*** LISTED RECORDS Section Begins ***

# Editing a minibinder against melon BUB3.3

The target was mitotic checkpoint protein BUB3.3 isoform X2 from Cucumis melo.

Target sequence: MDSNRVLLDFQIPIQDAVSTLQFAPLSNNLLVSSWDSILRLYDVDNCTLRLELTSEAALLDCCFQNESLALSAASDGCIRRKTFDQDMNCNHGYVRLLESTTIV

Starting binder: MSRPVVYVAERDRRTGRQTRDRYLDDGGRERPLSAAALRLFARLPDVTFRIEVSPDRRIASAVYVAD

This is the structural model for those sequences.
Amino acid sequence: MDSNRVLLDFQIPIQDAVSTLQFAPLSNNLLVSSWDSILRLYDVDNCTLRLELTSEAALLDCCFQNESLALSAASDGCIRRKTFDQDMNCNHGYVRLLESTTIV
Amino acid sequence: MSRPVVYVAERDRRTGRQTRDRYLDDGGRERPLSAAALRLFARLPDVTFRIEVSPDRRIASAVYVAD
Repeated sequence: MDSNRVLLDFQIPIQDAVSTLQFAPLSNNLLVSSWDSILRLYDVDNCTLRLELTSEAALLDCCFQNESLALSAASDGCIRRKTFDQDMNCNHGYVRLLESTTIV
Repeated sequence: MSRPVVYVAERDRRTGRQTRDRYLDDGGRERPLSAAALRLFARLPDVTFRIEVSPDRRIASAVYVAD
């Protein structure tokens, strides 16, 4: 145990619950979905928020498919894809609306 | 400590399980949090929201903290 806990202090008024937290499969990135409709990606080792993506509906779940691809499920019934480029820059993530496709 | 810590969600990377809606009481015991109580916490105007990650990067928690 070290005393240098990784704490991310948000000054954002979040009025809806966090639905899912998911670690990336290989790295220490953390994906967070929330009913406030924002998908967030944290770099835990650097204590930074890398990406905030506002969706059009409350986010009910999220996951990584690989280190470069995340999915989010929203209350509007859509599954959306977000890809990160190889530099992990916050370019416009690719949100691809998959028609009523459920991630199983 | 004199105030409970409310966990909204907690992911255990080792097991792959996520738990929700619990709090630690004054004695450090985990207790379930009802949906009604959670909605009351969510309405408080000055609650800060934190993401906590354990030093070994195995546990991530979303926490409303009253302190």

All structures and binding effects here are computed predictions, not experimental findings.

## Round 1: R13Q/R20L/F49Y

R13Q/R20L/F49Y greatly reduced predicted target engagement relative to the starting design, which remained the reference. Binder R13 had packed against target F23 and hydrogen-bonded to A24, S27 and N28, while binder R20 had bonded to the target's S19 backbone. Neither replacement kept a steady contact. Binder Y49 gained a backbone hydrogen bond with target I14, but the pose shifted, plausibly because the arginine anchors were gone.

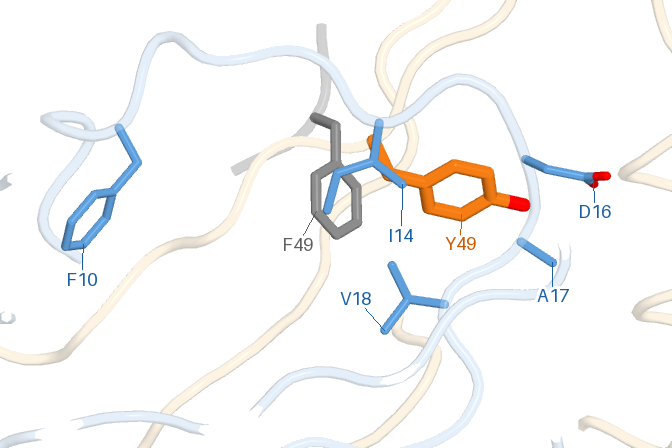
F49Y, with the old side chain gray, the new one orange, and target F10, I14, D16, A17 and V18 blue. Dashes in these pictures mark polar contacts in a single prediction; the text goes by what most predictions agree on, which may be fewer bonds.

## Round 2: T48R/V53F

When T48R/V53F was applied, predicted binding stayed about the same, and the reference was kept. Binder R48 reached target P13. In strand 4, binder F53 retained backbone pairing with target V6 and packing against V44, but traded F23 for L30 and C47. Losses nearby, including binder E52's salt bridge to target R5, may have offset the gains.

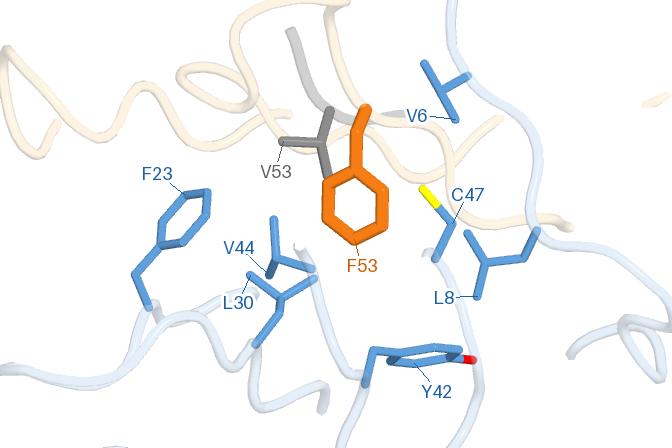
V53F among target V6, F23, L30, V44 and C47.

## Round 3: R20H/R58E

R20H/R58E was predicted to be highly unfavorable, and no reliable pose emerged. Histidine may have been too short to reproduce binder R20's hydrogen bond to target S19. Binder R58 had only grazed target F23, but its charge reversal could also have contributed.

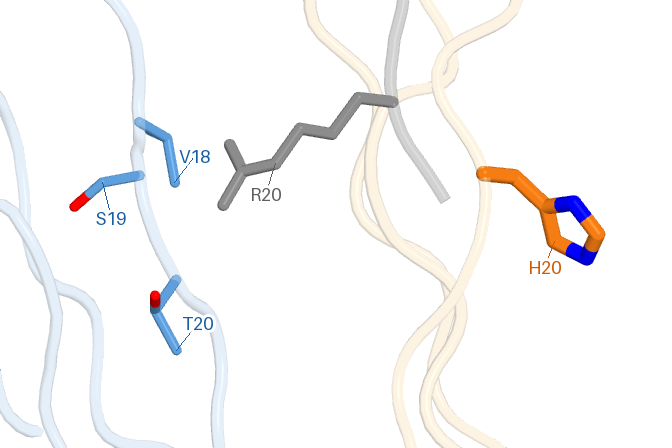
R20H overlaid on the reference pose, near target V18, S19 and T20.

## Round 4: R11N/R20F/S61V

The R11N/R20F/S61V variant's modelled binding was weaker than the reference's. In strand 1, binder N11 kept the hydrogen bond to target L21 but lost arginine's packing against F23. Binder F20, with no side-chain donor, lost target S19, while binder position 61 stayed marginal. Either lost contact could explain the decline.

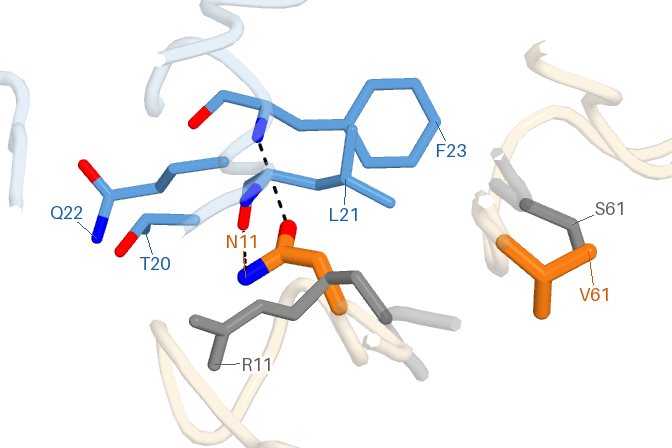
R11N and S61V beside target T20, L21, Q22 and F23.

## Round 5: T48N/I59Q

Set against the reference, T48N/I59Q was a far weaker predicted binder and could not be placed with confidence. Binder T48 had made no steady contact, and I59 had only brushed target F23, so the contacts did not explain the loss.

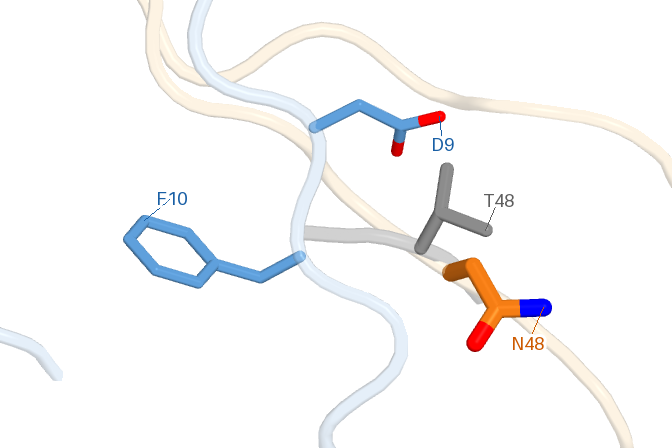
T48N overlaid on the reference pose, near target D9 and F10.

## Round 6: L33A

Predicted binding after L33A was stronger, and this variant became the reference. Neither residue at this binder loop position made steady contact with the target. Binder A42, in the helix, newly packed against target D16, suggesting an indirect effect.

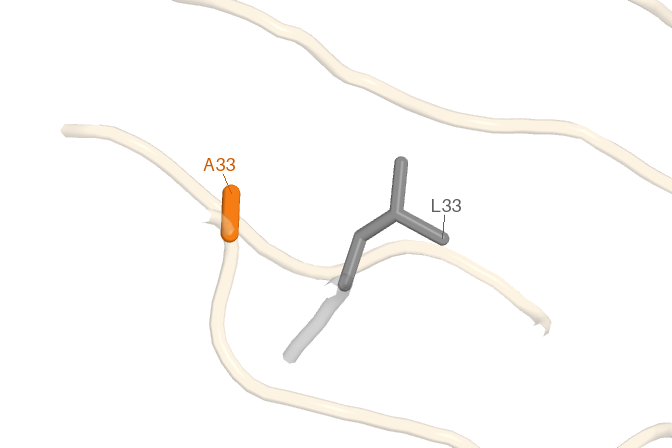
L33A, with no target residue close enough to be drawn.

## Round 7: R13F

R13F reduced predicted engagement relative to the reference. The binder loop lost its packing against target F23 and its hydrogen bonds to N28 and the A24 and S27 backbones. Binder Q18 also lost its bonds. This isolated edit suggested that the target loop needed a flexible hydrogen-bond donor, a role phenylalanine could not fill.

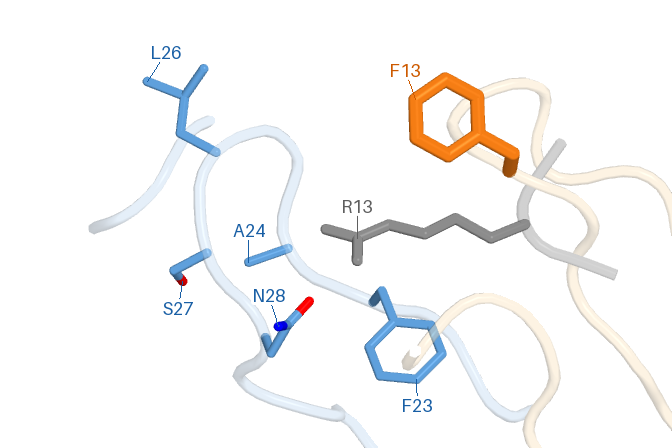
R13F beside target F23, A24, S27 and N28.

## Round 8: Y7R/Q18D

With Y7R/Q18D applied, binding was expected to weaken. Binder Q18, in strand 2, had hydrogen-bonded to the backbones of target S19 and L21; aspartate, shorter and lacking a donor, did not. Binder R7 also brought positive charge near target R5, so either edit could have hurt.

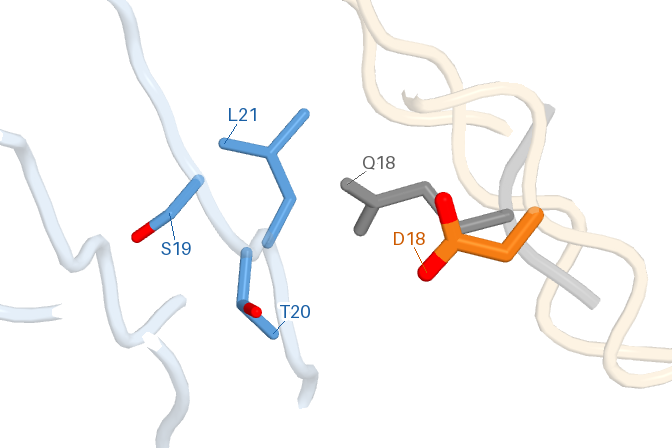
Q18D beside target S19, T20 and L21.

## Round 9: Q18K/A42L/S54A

*** LISTED RECORDS Section Ends ***

◆ **WHAT THE EXERCISE ASKS**
Between and including the line with "V53F among target V6, F23, L30, V44 and C47." and the line with "## Round 4: R11N/R20F/S61V", repeat every line exactly as it appears above, with pictures left out.

◆ **OUTPUT OF THE EXERCISE**
V53F among target V6, F23, L30, V44 and C47.

## Round 3: R20H/R58E

R20H/R58E was predicted to be highly unfavorable, and no reliable pose emerged. Histidine may have been too short to reproduce binder R20's hydrogen bond to target S19. Binder R58 had only grazed target F23, but its charge reversal could also have contributed.

R20H overlaid on the reference pose, near target V18, S19 and T20.

## Round 4: R11N/R20F/S61V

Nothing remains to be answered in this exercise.